И дунь-плюнь, дохни только ветер перемен и посыплется окалиной со слитка жизни вся русская литература — и нет уже этих книг, лишь только фамилии в учебниках как вехи на болоте.
Петербург — город без оригинала, в который москвич беззаветно влюблён, ведь он был его надеждой в студенческие каникулы, когда надо куда-то ехать, а ехать некуда. Ленинград-Петербург был прибежищем духовности, той духовности, что за Тарковским тянула Бродского и тыкала Эрмитажем в лицо нетрезвого однокурсника. Это было насильственное создание кумира, и если грузинское вино заменяло французское, путешествие на карпатский курорт — горные лыжи в Альпах, то Ленинград замещал не только Венецию, но и всю Европу.
Женившийся на девушке оттуда не всегда чувствовал себя женившимся на иностранке — не всегда, да часто чувствовал. Говорили бы там люди на эстонском, не было б в т Ом неожиданного. Говорили бы там на литовском или латышском, не было бы такого потрясения — а тут оно было. И именно потому было оно, что жители альтернативного города говорили по-русски, одевались по-советски, а жили хоть несколько медленнее, чем в Москве, но по тем же паспортам. Поэтому путешествие растягивалось, обрастало подробностями, в нём прорастали — читатель, ждёт уж рифмы розы — истории про милиционеров, цитирующих акмеистов. Ах, восклицал москвич про себя — там ведь каждый камень дышит историей и время течёт по гранитным желобам, а из канализационных люков пахнет острым уксусом, а вовсе не переработанной едой. Европа там, бронзовое называется медным и как в час перед концом скачут на мостах старинные кони.
Путешествие не только длилось, но и растягивалось. Лев Толстой, рассказывая о своём посещении Герцена в Лондоне, говорил, что был там полтора месяца, а на самом деле — неделю. Но велика и неделя путешественника часто становится равна месяцу, а уж прожив в чужом городе месяц становишься его знатоком.
Детали чужой жизни в неотъемлемом единстве и борьбе, в отрицании чего-то своим отрицанием, совершают переход из количества в неведомое качество. Мифический Ленинград-Петербург назначается центром духовности и плавно перетекает на почётное место.
Итак, я перемещаю фигурку путешественника будто генеральский адъютант, что двигая длинной палкой игрушечные танки в ящике с песком. Одинокий человек переходит через мостик. Это мостик через Мойку — мы вертим головой и смотрим на флаги, рвущиеся на ветру. В другой стороне сочится красным кирпичом груда Спаса на Крови.

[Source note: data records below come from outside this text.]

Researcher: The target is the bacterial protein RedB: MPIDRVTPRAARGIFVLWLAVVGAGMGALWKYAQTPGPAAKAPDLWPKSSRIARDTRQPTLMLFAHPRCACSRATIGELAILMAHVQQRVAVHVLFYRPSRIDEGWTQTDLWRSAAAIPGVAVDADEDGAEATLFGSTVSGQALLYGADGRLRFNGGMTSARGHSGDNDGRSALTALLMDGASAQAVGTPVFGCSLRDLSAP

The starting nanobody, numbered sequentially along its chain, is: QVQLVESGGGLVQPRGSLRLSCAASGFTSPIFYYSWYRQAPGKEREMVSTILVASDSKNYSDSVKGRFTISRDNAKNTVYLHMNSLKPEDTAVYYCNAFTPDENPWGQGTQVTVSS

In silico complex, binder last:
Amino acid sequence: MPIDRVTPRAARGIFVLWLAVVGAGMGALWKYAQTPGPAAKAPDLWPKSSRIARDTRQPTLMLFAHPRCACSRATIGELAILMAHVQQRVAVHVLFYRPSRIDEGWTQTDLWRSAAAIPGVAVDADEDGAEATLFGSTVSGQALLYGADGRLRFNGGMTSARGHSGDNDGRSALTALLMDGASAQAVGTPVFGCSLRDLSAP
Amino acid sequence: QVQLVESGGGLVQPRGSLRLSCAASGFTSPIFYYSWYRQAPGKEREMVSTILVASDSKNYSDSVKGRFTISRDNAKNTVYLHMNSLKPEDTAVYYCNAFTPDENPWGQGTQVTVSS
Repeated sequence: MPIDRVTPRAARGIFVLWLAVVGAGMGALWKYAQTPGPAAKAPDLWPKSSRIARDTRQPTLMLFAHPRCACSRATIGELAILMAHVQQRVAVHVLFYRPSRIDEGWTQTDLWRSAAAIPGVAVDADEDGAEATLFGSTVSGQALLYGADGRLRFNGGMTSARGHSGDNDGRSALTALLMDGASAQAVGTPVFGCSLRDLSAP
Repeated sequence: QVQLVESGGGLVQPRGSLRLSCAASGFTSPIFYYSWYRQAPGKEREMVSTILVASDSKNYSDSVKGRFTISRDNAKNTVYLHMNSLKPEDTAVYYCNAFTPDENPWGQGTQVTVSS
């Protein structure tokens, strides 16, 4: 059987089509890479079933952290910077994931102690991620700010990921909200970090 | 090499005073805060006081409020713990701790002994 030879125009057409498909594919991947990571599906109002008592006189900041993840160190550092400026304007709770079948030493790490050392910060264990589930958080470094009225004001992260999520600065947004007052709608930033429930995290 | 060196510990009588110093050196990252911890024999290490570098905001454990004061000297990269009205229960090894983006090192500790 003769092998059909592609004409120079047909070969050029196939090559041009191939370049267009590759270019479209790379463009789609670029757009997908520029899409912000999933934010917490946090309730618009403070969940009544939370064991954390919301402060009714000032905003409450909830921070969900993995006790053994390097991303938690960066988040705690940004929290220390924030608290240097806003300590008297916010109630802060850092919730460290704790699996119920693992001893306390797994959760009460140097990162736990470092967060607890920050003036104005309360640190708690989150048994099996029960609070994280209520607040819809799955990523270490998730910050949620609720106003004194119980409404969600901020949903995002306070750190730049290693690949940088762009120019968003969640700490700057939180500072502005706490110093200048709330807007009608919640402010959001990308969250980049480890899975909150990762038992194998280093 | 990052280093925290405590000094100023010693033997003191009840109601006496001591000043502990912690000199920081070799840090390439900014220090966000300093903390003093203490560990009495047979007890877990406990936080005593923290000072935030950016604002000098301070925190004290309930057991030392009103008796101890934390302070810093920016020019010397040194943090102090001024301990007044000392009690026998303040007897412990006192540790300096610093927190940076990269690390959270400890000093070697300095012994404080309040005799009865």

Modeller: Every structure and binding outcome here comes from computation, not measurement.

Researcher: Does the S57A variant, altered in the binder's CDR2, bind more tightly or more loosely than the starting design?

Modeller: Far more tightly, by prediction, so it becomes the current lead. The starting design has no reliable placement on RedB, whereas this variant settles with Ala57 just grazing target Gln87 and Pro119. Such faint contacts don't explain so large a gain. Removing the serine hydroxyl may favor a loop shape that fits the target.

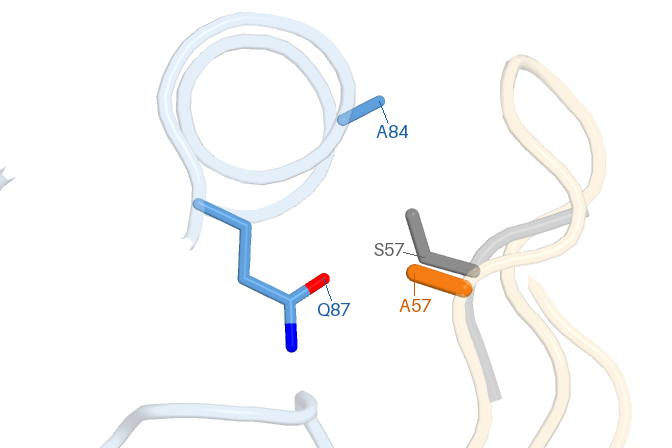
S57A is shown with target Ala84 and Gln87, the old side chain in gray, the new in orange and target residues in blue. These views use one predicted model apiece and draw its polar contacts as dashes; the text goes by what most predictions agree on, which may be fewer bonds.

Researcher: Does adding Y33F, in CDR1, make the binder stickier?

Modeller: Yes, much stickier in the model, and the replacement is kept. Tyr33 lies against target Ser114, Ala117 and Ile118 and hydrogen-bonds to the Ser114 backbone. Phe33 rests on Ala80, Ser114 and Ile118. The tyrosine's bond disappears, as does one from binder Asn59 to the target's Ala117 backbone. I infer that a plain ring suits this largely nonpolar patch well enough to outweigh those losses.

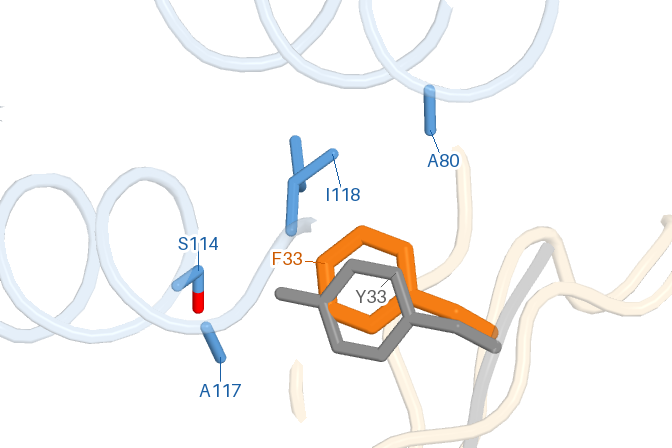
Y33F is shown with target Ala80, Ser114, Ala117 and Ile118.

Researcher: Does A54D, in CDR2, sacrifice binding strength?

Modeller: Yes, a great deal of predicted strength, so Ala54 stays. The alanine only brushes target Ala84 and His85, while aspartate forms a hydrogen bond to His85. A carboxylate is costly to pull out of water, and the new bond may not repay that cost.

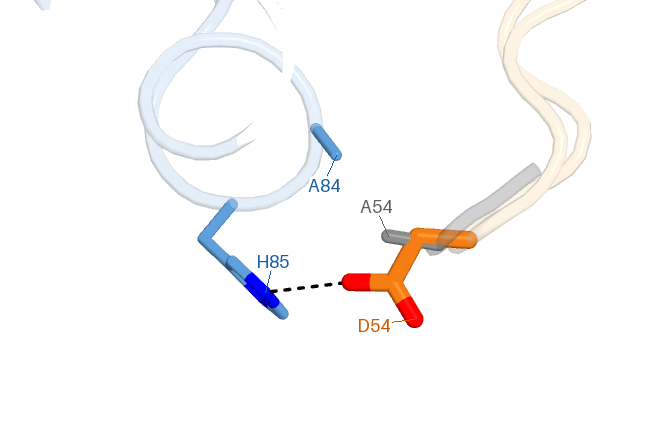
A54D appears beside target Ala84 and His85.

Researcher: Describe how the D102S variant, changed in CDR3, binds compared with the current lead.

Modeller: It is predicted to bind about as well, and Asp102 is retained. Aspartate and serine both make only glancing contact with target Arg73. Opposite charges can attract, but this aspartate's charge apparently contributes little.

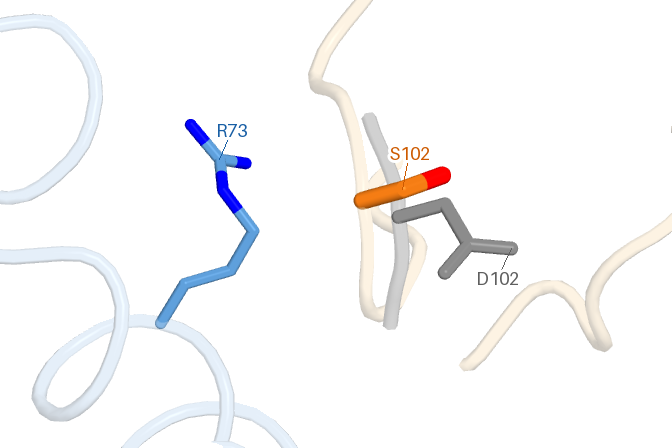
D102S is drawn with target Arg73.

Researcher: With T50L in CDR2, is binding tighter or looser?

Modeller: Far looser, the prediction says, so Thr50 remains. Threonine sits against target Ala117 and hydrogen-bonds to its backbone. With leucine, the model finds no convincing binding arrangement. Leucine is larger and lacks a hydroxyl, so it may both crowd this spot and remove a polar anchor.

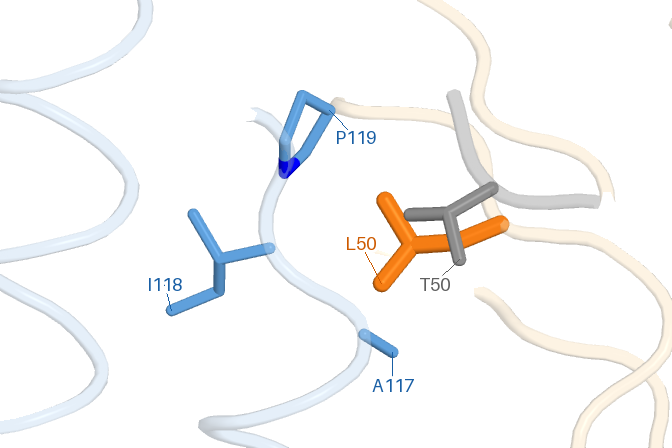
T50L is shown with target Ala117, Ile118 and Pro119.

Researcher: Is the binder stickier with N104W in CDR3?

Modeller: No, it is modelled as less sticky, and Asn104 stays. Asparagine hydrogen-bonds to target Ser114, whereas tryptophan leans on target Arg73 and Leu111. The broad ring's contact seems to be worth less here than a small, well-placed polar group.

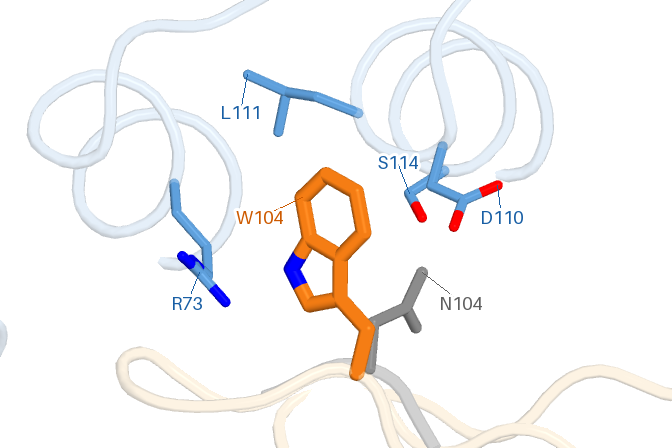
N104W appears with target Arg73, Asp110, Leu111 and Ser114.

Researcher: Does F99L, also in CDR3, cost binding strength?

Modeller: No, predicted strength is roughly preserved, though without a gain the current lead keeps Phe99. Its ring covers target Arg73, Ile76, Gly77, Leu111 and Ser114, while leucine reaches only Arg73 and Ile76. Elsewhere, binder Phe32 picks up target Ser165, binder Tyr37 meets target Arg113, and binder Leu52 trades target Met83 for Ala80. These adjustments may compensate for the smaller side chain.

И вот уже мы двинулись дальше, фигура, человек, его образ во времени, шагают мимо императорских конюшен, мимо дома с большим трёхцветным флагом. Его простыня идёт волнами, она чересчур большая, а дом маленький, и не российские это цвета, немыслимые в том далёком году). Итак, дом, у которого собираются лаковые автомобили с флажками: чмокают дверцы, и вылезает кто-то с супругой, да другой — не отличимый франт-дипломат с супругой… И кажется оттого, что здесь не послы, а консулы, что и сами их автомобильчики поменьше — несмотря на удельную красоту квадратного метра асфальта.
В странном пинг-понге между столицами мячик перекатился к Москве, отскочил и снова вернулся. Расстояние в семьсот километров всё-таки накладывает свой отпечаток, хотя каждый раз судьба берёт тебя из одного вокзала и после недолгого крибле-крабля помещает в такой же вокзал на расстоянии этих семисот километров. Всякий провинциал выигрывает в качестве оппозиционера. Однако, московский безденежный студент, расплатившись в кассе четырьмя рублями, преодолевал сидя именно эти семьсот километров — и это был для него естественный вариант зимних каникул. Итак, не насторожённая насупившаяся Прибалтика, а город на исчезнувших болотах был домашней заграницей. И москвич тяготел к ней, к легкой чопорности этого города, к квартирным концертам, где слушатели сидят на шкафах, к камню и воде, к говору.
Всё это было ожидаемо, но всё же чуть по-другому, как акцент в русской речи.
И тогда всё было начато и брошено, студенчество отставлено то ли на зиму, то ли на лето, и дождь был тоже особым и заграничным, петербургским, петроградским, питерским, собравшимся в тучи над Блоком и только теперь пролившимся.